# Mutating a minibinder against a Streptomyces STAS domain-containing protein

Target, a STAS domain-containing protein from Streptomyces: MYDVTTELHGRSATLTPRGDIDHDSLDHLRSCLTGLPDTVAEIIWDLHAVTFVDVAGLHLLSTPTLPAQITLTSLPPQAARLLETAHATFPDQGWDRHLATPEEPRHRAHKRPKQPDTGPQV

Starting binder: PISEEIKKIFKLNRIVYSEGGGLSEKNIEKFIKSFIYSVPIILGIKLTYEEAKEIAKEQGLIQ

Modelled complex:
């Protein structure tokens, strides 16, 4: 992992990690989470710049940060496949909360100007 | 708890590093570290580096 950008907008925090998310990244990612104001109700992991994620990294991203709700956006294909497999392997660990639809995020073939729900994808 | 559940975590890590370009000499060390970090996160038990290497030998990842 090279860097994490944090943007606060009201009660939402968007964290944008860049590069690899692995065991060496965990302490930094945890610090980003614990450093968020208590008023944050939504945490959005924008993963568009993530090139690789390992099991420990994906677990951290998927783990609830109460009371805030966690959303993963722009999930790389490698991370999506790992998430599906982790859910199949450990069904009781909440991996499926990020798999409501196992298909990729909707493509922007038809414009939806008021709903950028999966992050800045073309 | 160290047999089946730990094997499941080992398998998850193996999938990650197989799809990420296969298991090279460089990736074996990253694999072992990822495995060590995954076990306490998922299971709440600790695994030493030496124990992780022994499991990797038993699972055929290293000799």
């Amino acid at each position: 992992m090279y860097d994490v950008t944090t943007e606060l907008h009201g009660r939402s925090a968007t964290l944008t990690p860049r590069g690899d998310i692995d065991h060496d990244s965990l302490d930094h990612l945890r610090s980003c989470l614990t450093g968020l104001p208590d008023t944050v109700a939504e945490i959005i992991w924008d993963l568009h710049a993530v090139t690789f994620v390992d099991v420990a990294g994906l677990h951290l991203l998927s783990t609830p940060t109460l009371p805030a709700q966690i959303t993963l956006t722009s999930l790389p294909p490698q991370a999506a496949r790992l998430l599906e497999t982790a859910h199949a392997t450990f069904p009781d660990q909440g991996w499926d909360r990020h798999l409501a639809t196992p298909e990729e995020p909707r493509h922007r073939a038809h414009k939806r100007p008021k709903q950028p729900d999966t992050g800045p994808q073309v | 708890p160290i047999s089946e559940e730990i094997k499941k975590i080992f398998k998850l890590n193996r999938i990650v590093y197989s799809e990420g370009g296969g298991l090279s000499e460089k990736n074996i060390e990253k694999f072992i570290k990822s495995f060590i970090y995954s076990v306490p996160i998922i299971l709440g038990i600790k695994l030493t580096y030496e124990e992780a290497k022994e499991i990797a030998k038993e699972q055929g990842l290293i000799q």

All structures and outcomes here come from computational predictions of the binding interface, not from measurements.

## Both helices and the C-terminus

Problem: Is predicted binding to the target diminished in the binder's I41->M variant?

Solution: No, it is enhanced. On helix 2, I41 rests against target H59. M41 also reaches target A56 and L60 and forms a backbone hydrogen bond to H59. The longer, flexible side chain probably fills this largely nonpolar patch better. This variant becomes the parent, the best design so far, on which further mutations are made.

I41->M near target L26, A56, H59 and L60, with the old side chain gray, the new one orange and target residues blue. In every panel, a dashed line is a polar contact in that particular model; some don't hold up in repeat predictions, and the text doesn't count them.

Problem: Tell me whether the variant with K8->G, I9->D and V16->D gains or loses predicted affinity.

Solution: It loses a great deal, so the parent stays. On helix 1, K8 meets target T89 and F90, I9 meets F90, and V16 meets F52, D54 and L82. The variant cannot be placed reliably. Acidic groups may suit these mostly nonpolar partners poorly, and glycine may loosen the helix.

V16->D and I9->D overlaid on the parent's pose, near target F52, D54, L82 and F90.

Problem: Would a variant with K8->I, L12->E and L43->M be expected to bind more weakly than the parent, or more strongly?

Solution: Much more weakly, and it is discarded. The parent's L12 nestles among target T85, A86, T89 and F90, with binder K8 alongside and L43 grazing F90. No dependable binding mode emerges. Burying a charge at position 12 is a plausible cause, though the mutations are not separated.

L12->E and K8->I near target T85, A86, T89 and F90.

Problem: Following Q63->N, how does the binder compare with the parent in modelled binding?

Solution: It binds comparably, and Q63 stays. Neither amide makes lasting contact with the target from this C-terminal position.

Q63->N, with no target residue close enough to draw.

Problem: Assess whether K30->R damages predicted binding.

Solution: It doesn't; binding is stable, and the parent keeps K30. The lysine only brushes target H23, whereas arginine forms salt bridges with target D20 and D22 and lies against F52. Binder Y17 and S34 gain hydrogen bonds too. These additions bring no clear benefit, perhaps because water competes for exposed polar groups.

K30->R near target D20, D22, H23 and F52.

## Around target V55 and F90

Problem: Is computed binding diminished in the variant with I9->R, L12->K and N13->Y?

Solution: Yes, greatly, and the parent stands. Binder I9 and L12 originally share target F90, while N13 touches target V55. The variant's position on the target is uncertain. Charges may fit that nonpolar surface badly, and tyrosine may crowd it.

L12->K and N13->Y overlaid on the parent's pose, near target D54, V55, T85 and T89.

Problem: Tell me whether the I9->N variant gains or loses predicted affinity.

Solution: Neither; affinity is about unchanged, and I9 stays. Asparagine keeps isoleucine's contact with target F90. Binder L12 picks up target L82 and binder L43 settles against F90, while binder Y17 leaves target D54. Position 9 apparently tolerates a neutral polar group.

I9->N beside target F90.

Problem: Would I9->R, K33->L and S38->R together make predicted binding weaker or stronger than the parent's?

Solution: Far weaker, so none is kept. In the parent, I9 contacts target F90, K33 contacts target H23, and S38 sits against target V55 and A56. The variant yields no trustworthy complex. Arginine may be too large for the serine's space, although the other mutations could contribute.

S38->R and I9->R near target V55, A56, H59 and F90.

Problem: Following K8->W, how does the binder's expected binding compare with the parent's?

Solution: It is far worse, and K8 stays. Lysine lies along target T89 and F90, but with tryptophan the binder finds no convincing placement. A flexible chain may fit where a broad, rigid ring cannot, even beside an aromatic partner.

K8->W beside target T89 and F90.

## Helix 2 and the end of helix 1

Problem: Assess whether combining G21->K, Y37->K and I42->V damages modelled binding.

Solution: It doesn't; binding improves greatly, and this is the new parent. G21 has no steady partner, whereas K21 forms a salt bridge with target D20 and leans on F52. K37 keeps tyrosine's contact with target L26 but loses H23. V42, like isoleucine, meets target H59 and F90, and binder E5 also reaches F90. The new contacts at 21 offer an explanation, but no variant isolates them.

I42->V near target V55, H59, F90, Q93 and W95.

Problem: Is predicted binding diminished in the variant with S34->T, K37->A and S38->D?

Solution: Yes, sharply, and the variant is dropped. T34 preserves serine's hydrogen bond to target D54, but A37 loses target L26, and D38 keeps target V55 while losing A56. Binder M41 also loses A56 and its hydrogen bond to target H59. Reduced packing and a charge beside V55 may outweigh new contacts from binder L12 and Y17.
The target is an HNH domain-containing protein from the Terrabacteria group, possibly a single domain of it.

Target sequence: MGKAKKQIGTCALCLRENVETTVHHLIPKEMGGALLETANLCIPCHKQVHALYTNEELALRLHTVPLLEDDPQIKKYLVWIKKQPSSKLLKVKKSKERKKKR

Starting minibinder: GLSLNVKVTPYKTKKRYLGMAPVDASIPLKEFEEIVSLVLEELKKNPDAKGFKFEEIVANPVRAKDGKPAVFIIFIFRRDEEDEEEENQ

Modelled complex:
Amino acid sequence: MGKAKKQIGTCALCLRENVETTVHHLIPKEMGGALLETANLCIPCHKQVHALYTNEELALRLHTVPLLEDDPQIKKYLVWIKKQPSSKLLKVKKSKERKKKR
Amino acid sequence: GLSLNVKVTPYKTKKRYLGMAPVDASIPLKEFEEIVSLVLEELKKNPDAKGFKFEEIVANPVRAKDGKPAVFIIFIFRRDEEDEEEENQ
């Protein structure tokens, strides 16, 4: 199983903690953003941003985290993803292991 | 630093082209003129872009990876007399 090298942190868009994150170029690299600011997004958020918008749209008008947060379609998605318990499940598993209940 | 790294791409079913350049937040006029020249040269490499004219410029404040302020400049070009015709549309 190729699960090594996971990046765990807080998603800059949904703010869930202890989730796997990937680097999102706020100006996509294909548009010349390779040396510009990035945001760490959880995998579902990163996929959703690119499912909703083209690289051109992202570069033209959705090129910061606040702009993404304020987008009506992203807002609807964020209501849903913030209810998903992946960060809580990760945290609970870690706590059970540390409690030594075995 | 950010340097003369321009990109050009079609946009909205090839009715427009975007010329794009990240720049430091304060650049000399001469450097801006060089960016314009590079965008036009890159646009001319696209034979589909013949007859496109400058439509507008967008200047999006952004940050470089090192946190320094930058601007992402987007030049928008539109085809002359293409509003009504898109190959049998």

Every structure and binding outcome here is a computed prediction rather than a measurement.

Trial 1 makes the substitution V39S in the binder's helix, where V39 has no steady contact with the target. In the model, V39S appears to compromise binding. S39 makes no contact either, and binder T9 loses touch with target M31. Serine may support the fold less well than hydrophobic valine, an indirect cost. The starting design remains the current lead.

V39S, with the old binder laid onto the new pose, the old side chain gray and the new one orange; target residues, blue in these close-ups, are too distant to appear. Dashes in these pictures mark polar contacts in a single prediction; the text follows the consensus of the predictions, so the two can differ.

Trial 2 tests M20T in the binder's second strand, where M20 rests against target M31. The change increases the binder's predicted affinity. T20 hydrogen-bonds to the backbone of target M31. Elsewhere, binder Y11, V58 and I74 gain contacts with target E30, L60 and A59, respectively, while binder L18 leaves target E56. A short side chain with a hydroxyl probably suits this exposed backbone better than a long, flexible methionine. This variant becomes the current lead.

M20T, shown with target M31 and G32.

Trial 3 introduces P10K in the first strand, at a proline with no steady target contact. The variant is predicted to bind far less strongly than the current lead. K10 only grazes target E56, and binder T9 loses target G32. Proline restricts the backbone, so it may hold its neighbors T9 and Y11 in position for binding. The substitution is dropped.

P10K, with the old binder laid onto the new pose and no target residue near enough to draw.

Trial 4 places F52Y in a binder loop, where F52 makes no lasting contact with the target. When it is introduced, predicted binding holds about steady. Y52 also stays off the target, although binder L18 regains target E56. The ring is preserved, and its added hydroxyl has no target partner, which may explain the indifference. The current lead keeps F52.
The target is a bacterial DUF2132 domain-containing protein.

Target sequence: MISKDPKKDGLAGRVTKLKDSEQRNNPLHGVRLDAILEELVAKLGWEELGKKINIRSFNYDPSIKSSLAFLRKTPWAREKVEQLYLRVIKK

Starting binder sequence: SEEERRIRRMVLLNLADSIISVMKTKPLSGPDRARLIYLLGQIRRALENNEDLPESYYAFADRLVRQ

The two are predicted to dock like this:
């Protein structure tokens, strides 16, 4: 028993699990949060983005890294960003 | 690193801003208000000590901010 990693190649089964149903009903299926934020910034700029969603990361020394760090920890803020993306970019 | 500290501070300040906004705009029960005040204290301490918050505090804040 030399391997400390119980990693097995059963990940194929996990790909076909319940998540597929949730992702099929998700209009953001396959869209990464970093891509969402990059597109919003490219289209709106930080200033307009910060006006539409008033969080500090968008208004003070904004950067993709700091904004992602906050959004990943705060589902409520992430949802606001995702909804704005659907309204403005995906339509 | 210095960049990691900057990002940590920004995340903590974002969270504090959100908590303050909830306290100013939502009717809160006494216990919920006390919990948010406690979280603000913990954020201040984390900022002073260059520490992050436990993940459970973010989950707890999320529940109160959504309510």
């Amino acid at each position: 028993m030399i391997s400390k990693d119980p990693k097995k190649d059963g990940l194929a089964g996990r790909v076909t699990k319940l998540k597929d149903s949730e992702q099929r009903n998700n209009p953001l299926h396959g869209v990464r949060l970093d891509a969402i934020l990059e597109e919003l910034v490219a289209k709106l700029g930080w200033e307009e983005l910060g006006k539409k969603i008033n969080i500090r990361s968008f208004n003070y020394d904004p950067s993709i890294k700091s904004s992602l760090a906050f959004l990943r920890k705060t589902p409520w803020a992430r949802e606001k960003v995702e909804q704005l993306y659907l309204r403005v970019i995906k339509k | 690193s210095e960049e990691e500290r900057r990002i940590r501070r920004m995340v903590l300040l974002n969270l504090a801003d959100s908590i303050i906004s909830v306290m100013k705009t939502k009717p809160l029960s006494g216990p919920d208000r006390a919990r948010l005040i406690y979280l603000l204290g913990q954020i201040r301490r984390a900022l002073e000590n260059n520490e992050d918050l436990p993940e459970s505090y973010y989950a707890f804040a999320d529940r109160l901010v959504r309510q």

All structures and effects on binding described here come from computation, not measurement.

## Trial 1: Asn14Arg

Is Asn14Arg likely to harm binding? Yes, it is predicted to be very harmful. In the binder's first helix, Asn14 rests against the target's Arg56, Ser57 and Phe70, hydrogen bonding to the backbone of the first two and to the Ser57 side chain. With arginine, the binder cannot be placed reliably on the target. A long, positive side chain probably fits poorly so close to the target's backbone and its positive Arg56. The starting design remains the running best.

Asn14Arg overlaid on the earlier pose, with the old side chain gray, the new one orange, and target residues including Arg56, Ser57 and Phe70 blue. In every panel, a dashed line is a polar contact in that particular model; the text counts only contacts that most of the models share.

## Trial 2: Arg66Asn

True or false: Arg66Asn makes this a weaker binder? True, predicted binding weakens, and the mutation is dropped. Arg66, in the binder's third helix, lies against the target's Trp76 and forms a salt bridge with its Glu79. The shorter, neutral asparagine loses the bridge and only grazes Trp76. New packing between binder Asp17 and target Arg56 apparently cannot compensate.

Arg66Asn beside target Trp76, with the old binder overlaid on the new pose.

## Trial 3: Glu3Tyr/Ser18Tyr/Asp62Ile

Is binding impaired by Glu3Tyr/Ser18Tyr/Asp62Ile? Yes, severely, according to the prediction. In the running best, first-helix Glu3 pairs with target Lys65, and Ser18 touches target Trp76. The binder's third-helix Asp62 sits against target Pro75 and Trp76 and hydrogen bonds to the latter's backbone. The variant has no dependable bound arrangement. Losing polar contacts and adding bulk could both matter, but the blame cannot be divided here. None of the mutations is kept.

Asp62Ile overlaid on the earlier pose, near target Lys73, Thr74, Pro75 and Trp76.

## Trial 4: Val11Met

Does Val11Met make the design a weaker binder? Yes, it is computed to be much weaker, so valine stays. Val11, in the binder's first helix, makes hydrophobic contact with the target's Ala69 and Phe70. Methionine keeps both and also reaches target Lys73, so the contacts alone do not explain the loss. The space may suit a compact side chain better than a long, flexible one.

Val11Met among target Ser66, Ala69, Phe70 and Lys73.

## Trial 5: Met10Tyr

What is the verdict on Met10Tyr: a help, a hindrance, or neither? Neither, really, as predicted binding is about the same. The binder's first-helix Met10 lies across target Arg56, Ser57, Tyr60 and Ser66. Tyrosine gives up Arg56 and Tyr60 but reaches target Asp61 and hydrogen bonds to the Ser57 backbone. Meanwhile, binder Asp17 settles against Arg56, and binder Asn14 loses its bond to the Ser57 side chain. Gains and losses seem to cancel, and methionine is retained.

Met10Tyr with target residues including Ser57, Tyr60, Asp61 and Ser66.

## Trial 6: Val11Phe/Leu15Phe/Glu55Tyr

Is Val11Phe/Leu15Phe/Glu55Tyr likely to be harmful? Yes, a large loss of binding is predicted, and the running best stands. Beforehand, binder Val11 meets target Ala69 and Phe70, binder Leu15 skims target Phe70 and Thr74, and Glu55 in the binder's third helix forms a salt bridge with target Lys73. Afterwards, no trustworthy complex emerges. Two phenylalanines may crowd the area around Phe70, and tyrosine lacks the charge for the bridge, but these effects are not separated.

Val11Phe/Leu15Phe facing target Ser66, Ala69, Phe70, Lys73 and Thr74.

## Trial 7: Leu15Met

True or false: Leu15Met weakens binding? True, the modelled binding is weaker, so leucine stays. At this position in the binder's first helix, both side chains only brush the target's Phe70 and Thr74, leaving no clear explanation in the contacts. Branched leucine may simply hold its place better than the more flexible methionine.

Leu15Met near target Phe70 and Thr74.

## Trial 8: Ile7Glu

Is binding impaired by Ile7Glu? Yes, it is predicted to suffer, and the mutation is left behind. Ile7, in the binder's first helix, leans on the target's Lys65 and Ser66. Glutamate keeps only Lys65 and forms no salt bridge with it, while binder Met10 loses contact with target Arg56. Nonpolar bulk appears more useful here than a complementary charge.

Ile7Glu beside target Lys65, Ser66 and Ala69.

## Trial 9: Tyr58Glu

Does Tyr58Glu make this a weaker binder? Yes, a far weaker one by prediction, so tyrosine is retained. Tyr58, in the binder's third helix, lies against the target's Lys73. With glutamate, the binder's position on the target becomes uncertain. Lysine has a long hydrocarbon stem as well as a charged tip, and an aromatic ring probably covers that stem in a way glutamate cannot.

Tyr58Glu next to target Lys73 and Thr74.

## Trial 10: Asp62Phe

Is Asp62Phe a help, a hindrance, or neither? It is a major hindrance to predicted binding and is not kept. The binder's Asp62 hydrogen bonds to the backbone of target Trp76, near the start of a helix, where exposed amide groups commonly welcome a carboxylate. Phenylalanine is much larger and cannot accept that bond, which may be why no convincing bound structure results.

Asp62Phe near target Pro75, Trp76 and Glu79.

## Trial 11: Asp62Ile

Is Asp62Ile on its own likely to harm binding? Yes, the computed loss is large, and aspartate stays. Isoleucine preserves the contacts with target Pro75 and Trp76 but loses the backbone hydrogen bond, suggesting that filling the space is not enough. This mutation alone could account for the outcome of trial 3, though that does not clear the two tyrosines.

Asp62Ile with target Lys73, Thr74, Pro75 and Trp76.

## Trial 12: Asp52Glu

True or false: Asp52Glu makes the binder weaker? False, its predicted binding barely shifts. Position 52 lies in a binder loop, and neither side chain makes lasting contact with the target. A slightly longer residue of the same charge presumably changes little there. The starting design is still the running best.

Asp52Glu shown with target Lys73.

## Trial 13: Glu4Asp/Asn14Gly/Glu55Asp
· · · ·
▶ [Problem requirements]:
Note each line of the entries that has "lasting" in it, and copy those lines.

▶ [Answer to this exercise]:
Solution: It binds comparably, and Q63 stays. Neither amide makes lasting contact with the target from this C-terminal position.
Trial 4 places F52Y in a binder loop, where F52 makes no lasting contact with the target. When it is introduced, predicted binding holds about steady. Y52 also stays off the target, although binder L18 regains target E56. The ring is preserved, and its added hydroxyl has no target partner, which may explain the indifference. The current lead keeps F52.
True or false: Asp52Glu makes the binder weaker? False, its predicted binding barely shifts. Position 52 lies in a binder loop, and neither side chain makes lasting contact with the target. A slightly longer residue of the same charge presumably changes little there. The starting design is still the running best.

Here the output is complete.